The expo floor was chaos in the best way. Booths from TCS hawked enterprise AI, while startups like Krutrim (Ola's AI arm) let us test voice models in Hinglish. I recorded a demo: "Bhai, ye React hook kaise optimize karega?" It spat back code with useMemo tweaks—spot-on for my next codevichar post. Foreign delegations shone here too: A French group from Inria demo'd AI for sustainable fashion, predicting dye waste, and a US team from OpenAI shared fine-tuning tips for custom LLMs. Networking? I collected 20 LinkedIn connects, including a UAE investor eyeing Indian dev tools.

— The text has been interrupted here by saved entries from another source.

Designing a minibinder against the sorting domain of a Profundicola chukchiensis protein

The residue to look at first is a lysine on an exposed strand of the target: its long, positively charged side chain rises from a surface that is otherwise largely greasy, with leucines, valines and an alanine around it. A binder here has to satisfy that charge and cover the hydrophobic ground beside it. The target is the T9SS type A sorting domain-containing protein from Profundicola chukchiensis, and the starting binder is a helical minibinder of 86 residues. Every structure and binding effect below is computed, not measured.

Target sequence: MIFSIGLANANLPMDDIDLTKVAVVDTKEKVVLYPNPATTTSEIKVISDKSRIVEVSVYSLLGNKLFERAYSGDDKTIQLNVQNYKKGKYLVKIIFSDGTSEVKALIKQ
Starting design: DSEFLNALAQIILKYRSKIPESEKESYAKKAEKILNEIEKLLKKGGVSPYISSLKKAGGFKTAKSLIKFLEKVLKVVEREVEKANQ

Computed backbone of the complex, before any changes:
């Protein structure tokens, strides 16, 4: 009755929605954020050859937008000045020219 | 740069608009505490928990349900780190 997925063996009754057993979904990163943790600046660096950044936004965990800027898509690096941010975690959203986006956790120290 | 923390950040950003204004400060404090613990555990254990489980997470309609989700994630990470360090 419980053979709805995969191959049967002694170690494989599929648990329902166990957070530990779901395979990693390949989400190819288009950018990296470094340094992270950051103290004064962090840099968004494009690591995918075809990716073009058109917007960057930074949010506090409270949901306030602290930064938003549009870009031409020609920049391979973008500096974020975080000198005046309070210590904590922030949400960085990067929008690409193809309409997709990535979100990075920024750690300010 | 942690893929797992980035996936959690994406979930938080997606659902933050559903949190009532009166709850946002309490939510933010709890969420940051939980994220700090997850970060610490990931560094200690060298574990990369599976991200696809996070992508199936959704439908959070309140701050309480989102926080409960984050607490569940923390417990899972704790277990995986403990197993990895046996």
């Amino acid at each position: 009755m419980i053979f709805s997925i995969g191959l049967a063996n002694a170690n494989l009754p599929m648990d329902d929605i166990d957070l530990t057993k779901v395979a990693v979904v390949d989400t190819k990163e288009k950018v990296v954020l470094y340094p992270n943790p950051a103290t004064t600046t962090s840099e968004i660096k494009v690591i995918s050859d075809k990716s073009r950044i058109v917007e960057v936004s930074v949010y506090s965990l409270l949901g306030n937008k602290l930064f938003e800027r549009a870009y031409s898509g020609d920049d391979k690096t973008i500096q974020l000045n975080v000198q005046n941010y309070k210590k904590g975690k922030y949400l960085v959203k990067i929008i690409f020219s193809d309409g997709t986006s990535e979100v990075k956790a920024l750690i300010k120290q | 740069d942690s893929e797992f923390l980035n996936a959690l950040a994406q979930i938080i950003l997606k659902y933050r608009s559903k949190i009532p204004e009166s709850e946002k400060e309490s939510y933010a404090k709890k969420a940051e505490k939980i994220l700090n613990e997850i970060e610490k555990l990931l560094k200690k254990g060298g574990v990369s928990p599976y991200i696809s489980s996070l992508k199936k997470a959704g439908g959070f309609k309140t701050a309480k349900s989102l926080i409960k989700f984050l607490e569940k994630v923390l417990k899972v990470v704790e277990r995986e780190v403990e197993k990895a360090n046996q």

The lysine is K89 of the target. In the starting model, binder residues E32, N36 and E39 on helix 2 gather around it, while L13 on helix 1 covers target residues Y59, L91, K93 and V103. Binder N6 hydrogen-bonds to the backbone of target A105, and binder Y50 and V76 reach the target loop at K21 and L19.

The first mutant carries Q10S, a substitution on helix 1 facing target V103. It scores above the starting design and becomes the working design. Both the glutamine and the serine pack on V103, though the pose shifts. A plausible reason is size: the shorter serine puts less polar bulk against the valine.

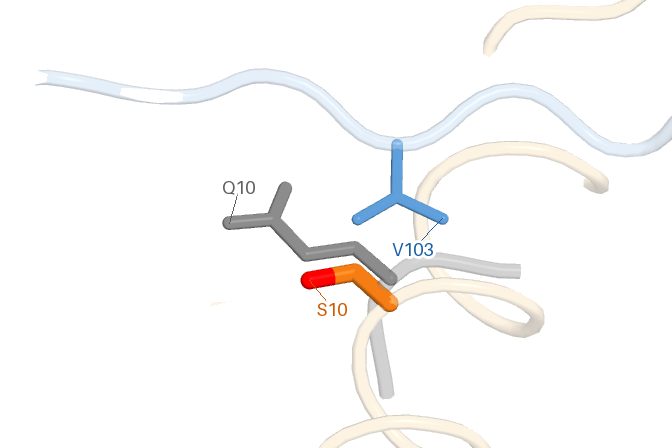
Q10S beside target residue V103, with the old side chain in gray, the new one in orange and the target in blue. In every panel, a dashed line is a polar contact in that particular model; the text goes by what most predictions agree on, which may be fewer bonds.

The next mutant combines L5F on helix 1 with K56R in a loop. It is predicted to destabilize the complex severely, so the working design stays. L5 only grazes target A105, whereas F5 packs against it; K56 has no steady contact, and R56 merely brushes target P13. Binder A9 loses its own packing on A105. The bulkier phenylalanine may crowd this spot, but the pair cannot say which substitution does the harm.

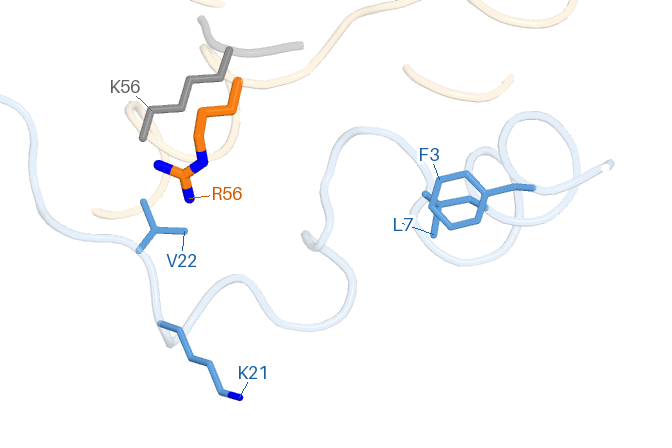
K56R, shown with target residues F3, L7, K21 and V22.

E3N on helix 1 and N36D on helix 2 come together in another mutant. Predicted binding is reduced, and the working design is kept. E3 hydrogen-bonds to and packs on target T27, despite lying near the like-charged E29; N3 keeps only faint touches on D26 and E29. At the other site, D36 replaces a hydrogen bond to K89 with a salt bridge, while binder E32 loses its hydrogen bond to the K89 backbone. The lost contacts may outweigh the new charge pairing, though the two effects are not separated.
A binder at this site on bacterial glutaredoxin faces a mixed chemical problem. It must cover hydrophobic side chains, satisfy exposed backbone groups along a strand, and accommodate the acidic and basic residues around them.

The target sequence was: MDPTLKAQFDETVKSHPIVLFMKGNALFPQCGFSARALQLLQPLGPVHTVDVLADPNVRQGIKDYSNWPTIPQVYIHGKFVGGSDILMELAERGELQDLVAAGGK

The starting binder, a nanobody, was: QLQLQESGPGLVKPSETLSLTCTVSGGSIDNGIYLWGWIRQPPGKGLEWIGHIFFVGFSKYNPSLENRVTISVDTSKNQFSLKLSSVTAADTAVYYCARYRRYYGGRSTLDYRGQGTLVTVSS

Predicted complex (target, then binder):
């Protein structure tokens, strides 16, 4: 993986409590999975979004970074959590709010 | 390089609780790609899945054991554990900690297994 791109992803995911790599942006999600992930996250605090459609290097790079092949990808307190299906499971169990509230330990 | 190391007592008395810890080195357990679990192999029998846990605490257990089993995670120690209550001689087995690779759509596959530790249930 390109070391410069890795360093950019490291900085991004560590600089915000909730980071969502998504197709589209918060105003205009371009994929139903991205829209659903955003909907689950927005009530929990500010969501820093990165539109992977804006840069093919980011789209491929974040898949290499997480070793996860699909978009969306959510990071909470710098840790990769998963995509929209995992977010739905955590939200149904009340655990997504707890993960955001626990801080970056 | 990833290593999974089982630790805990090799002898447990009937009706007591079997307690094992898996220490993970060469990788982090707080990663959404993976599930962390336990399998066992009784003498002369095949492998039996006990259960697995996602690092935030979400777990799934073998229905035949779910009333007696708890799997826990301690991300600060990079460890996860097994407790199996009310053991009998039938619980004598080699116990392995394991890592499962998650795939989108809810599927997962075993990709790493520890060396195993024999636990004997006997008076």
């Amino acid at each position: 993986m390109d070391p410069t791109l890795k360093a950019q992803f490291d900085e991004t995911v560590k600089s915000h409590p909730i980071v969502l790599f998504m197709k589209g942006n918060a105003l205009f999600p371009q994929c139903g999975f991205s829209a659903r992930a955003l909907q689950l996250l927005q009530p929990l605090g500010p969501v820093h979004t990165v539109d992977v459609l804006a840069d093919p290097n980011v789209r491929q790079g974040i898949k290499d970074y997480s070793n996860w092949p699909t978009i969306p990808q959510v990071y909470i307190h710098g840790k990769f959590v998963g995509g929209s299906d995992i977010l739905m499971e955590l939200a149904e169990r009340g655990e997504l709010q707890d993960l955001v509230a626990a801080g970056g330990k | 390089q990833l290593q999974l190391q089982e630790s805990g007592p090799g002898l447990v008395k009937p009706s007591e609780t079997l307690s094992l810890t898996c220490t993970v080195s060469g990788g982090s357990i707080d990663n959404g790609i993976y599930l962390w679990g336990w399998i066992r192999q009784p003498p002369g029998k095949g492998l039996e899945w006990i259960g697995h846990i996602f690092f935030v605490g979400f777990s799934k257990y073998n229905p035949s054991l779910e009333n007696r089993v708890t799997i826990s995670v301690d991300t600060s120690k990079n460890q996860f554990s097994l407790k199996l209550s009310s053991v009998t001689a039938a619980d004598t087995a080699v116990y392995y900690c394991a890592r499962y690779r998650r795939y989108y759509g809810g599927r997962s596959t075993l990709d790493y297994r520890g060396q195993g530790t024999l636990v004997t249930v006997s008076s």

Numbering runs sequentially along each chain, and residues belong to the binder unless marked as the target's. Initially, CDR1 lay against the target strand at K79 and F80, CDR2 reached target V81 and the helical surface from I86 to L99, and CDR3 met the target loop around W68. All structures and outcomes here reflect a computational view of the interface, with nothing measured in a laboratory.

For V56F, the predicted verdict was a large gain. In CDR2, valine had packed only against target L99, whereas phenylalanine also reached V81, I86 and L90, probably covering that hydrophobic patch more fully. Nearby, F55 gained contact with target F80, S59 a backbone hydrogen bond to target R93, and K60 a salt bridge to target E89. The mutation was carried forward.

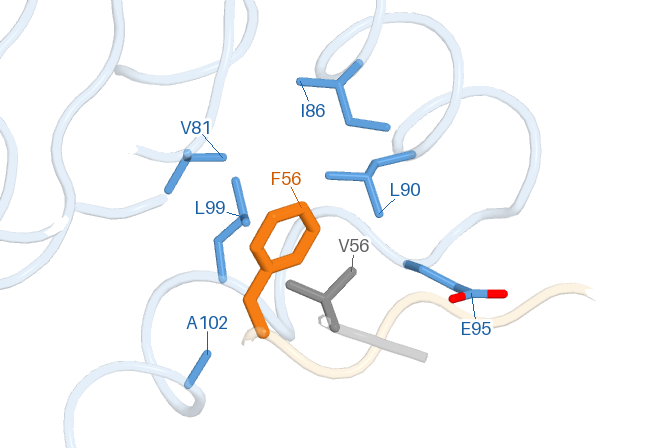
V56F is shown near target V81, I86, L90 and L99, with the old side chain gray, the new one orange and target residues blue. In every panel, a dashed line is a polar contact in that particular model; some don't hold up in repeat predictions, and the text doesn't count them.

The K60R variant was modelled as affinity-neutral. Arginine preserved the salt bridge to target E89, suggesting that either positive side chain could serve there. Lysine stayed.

Evenings wrapped with cultural twists—AI-generated Bharatanatyam performances synced to live tabla, morphing patterns based on crowd claps. I snuck a pic (event WiFi was blazing fast, 5G everywhere).
Challenges I Witnessed and Real Talk from the Trenches
Not all shiny. Panels addressed India's data woes—90% unstructured, privacy laws lagging GDPR. A NASSCOM rep admitted, "We're talent-rich but infra-poor." Power outages hit one demo (backup generators saved the day), and rural digital divides loomed large. But optimism ruled: Initiatives like IndiaAI's 10,000 GPU compute fund promise fixes.
Personally, the summit reignited my workflow. Back home, I integrated an AI copilot into my Angular router guards—testing auth flows 5x faster. It's not replacing me; it's amplifying my codevichar magic.
Scope and Follow-Ups: What's Next for India's AI Boom?
This wasn't a one-off. Scope is massive: Expect IndiaAI 2.0 with ₹50,000 crore by 2028, focusing vernacular models and sovereign data stacks. Follow-ups include regional summits in Bengaluru (June 2026) and Hyderabad (Oct), plus hackathons via NASSCOM. I signed up for their dev accelerator—watch codevichar.com for my project logs.
Attending the India AI Summit 2026 was a game-changer. From Nilekani's wisdom to hands-on hacks, it showed India's not just playing catch-up—we're leading the charge. If you're a dev like me, mark your calendar for next year. Bharat Mandapam awaits.